Collector donates silver coins to Mashhad museum

October 30, 2023 - 17:11

TEHRAN – An Iranian collector has donated over 500 ancient silver coins to the Astan Quds Razavi Museum located in Mashhad, northeast Iran.

Donated by Mahammad-Hossein Yazdinejad, the coins were minted dating in the Sassanid era (224 CE–651) and the succeeding Islamic epoch, ILNA reported.

Around 220 CE, the mighty Sassanid Empire introduced the concept of thin flan coins, issues that were struck in relief on both sides. In order not to produce intolerable stresses in the dies, since the thinner the material the more force necessary to make it flow into the recesses of the die’s design, the depth of relief on such coins was of necessity much shallower than with earlier currency. Such techniques spread by way of Byzantium to northern Europe, where the emperor Charlemagne struck thin flan deniers (small silver coins), or pennies, which became characteristic of both his own and neighboring kingdoms.
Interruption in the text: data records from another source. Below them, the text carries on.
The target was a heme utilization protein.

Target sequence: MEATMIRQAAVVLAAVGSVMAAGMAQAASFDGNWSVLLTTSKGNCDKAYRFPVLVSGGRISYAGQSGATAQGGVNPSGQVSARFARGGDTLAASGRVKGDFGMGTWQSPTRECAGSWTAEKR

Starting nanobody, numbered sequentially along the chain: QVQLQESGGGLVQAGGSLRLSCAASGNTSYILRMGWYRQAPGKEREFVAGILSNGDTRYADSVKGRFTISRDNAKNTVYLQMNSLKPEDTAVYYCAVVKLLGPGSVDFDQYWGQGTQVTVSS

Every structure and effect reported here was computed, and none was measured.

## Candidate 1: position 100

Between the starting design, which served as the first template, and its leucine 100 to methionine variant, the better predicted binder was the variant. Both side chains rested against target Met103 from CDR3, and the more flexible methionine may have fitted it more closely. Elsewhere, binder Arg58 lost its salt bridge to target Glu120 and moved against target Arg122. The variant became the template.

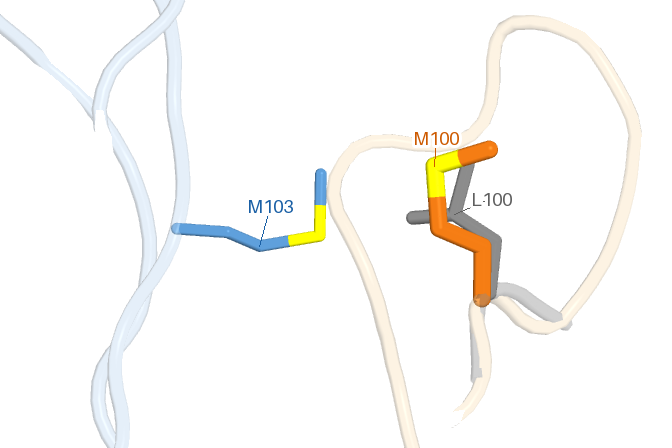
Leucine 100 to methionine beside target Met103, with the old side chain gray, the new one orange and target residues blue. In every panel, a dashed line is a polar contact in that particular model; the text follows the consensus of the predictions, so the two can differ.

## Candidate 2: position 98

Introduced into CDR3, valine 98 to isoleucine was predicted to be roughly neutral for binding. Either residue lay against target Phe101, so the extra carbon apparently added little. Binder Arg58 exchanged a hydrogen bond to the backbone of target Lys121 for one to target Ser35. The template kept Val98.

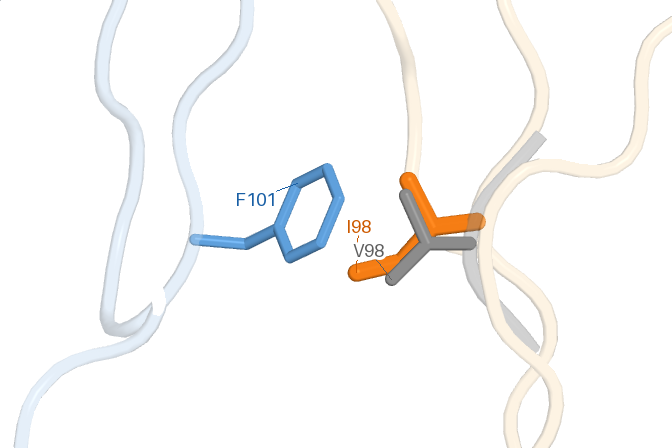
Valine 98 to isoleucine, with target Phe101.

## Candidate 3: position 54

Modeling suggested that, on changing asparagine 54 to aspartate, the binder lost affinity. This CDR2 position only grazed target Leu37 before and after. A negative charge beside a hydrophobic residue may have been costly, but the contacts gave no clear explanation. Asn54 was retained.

About 651 CE, the Muslim conquest of Persia, also known as the Arab conquest of Iran, led to the fall of the Sasanian Empire that encompassed all of present-day Iran and Iraq and stretched from the eastern Mediterranean to Pakistan, and from parts of southern Arabia to the Caucasus and Central Asia at its greatest extent. The rise of Muslims coincided with an unprecedented political, social, economic, and military weakness in Persia. The conquering Muslims at first mimicked the coinage of their predecessors. In the western provinces, they issued gold and copper pieces imitated from contemporary Byzantine coins, modifying the cross on the reverse of the latter somewhat to suit Muslim sensibilities. In the eastern provinces, the Arab governors issued silver dirhams that were copies of late Sasanian coins (mainly those related to Khosrow II; with the addition of short Arabic inscriptions on the margin and often the name of the Arab governor in Pahlavi; even the crude representation of the fire altar was retained.